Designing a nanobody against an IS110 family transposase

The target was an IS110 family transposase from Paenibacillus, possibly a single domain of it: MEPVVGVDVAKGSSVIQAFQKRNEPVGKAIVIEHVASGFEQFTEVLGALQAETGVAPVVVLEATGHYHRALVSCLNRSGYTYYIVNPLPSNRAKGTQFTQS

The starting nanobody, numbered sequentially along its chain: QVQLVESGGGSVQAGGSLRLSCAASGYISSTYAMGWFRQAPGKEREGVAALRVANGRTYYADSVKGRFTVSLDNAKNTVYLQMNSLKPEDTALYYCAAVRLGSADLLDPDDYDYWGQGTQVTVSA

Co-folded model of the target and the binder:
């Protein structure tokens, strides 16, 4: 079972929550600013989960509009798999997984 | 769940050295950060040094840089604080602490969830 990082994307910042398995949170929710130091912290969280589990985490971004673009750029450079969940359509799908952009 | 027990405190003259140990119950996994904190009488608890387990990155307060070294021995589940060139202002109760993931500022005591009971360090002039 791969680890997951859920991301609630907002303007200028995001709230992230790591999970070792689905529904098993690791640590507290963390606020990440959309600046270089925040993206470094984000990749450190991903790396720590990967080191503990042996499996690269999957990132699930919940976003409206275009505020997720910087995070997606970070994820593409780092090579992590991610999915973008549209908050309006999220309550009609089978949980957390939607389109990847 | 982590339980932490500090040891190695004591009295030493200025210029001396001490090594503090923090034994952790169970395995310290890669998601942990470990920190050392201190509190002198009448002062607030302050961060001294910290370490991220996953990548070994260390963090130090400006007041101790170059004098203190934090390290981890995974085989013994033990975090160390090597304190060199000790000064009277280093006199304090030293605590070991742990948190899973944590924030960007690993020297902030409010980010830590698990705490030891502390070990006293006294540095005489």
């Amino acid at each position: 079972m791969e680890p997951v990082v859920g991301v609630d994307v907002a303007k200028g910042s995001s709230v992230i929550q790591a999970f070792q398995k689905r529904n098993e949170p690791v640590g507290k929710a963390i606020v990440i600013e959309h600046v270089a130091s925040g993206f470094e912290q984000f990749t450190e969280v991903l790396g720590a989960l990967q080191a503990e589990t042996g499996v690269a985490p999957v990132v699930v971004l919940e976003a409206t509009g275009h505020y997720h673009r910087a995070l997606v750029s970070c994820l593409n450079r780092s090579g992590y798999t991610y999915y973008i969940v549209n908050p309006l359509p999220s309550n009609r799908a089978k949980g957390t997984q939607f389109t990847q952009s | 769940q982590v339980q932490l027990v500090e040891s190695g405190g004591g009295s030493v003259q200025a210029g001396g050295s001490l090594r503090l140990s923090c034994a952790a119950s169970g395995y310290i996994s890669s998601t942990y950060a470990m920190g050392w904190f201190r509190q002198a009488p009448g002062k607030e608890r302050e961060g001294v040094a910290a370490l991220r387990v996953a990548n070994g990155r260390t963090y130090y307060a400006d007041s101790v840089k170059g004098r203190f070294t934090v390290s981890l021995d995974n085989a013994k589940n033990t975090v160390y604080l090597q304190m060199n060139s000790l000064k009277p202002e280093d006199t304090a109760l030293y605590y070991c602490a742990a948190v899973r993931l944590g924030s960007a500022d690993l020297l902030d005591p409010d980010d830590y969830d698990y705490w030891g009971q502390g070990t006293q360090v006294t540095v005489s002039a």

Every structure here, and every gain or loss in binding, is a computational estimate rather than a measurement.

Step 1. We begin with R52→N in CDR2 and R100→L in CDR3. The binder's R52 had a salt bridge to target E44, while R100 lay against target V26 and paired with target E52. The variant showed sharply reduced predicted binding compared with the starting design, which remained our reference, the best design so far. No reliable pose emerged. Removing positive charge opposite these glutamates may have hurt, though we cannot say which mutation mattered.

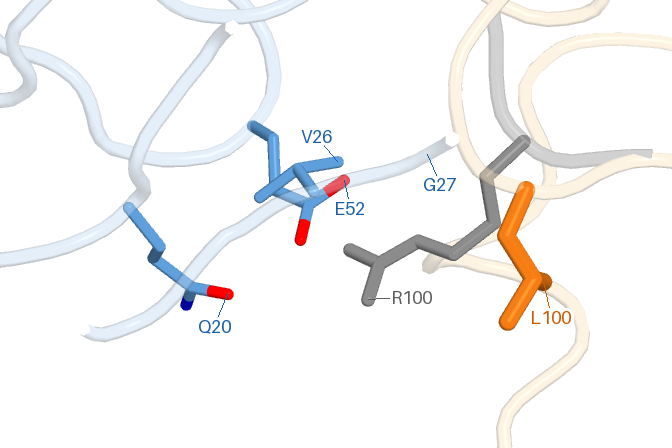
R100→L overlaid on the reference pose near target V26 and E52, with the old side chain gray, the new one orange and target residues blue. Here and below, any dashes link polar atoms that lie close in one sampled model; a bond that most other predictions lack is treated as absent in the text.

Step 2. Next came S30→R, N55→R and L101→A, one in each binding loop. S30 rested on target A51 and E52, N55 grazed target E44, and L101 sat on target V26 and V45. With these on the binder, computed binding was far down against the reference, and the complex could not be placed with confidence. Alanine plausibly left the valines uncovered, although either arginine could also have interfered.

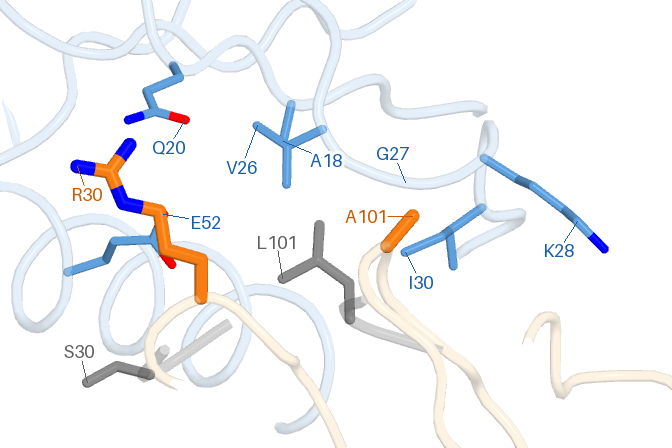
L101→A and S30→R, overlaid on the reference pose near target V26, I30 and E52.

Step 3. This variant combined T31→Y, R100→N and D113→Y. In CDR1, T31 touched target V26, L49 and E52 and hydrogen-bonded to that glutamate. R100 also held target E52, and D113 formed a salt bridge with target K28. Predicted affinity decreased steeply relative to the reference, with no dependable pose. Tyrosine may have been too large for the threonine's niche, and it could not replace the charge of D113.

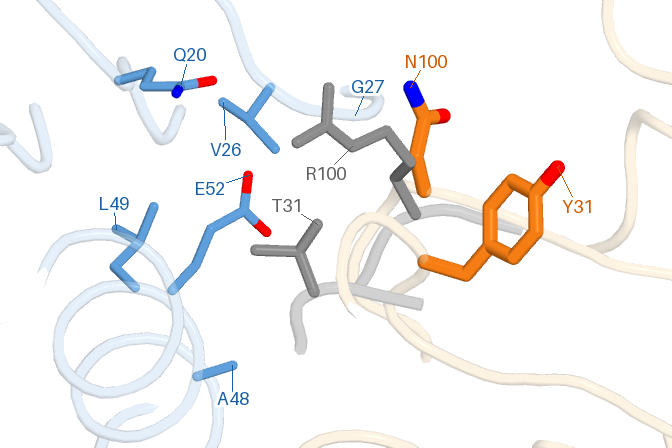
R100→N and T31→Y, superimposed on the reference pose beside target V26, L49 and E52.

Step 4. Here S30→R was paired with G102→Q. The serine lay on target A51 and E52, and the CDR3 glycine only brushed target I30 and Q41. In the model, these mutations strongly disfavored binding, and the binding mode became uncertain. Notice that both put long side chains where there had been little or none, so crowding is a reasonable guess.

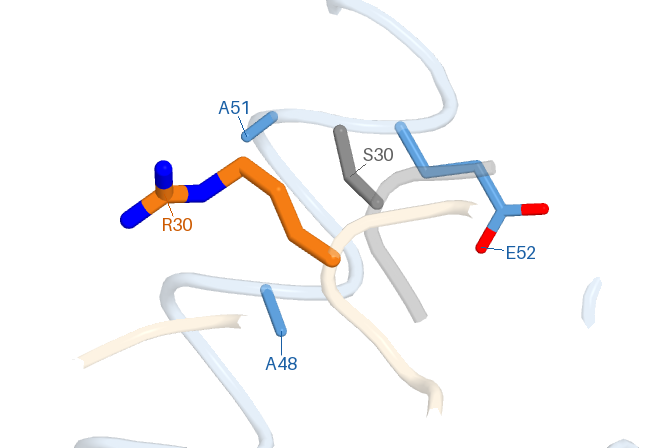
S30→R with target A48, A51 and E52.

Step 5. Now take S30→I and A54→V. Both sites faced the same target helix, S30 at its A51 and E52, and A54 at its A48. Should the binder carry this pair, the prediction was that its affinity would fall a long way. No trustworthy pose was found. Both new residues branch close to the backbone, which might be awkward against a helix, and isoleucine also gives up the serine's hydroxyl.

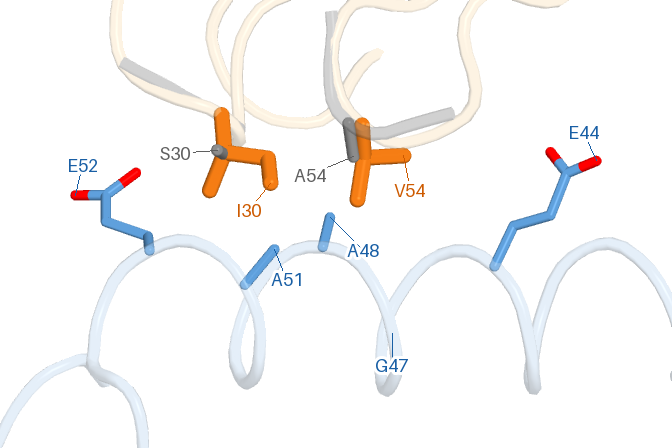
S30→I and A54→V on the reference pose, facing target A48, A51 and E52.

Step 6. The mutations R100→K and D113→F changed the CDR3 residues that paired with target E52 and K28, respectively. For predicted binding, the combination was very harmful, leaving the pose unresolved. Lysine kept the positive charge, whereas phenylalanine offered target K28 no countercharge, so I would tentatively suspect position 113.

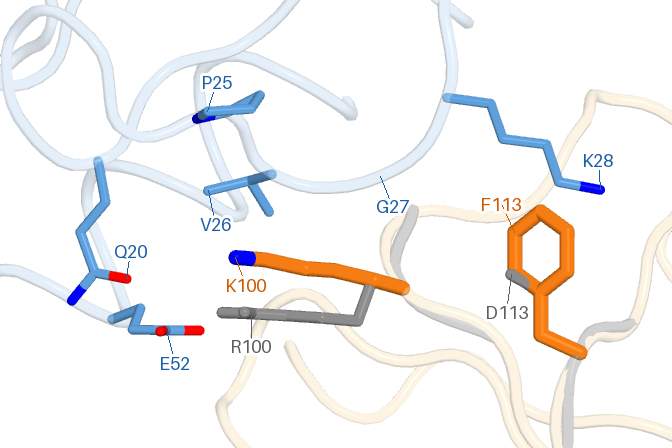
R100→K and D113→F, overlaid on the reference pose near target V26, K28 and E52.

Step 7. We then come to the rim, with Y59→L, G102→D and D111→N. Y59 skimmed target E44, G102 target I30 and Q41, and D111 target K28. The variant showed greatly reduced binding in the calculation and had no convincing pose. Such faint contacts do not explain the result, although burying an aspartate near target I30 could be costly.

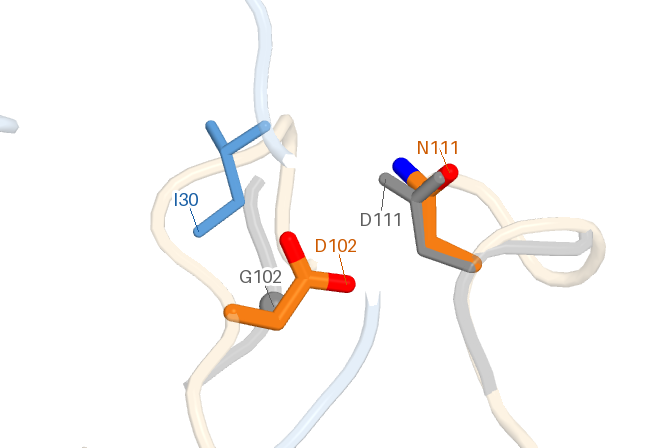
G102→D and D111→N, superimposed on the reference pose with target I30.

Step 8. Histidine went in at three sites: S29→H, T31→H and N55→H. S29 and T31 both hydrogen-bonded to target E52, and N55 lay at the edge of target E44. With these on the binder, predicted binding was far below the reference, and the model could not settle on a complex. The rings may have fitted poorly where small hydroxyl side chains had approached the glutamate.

= = = = =

(Work required) All lines from the one that contains "G102→D and D111→N, superimposed" through the end of the listing above should be copied exactly, with nothing else.

(Task response)
G102→D and D111→N, superimposed on the reference pose with target I30.

Step 8. Histidine went in at three sites: S29→H, T31→H and N55→H. S29 and T31 both hydrogen-bonded to target E52, and N55 lay at the edge of target E44. With these on the binder, predicted binding was far below the reference, and the model could not settle on a complex. The rings may have fitted poorly where small hydroxyl side chains had approached the glutamate.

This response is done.